** Exercise requirements **
Say how many lines in the entries contain "type", giving only the number.

** Provided information **
***

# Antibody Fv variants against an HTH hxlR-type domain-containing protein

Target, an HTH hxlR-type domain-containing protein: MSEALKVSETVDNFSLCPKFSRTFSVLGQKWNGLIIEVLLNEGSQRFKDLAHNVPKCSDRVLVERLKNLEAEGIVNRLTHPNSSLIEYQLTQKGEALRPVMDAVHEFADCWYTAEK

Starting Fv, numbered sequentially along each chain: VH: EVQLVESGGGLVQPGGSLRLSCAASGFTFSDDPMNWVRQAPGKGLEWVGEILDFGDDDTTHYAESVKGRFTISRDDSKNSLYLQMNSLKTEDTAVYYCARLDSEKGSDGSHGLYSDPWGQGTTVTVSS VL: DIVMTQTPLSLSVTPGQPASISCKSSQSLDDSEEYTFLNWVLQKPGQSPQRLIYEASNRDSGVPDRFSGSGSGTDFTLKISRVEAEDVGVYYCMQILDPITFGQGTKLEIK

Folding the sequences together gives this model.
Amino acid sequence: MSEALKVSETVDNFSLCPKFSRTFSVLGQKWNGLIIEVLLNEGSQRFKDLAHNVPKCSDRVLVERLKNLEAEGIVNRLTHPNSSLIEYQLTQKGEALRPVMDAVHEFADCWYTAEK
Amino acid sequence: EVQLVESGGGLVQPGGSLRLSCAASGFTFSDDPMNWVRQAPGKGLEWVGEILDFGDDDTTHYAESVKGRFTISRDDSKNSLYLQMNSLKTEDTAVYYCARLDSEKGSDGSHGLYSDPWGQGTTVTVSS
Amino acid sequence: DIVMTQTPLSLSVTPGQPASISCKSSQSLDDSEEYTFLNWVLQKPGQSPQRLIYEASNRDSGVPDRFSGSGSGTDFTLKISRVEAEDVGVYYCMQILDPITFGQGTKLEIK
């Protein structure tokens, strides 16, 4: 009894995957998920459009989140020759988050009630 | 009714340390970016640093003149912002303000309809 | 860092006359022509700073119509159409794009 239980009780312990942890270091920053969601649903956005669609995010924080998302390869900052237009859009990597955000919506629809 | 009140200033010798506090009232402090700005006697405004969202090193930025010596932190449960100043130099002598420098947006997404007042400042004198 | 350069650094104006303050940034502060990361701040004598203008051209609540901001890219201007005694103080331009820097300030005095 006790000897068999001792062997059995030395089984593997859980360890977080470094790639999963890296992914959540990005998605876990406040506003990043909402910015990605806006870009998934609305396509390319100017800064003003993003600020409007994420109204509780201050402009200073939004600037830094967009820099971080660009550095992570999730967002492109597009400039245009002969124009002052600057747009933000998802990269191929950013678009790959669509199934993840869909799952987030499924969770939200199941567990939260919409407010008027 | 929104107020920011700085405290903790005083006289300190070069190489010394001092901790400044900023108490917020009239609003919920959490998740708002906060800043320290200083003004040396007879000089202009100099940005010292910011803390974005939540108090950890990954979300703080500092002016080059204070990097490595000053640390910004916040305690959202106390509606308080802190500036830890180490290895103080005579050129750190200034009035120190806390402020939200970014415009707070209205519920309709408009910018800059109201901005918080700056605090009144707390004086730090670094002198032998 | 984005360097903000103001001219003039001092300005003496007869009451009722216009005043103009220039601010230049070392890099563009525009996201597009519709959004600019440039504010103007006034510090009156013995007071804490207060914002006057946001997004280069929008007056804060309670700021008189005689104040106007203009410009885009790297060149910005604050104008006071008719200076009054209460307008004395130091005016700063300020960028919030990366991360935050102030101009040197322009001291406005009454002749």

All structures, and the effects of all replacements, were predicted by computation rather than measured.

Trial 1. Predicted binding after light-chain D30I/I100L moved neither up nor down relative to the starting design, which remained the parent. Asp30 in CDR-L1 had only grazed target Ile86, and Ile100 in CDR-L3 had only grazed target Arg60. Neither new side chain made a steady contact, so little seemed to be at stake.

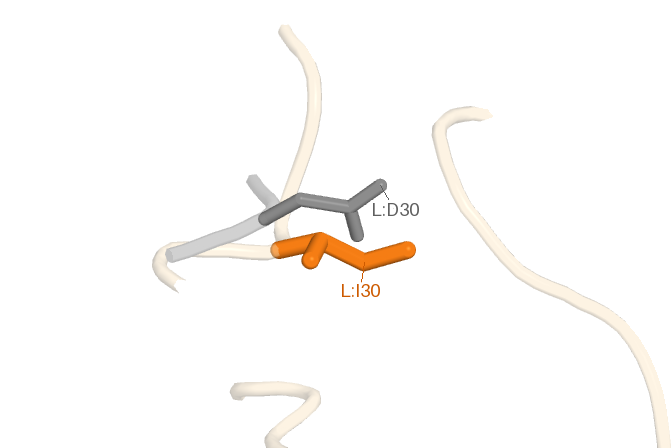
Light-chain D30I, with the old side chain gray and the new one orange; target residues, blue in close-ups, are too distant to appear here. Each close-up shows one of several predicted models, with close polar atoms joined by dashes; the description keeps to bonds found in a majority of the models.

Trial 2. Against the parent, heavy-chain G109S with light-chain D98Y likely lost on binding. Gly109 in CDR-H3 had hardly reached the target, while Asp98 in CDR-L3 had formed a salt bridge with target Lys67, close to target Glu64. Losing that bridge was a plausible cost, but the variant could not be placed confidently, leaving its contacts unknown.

***

** Answer to the exercise **
2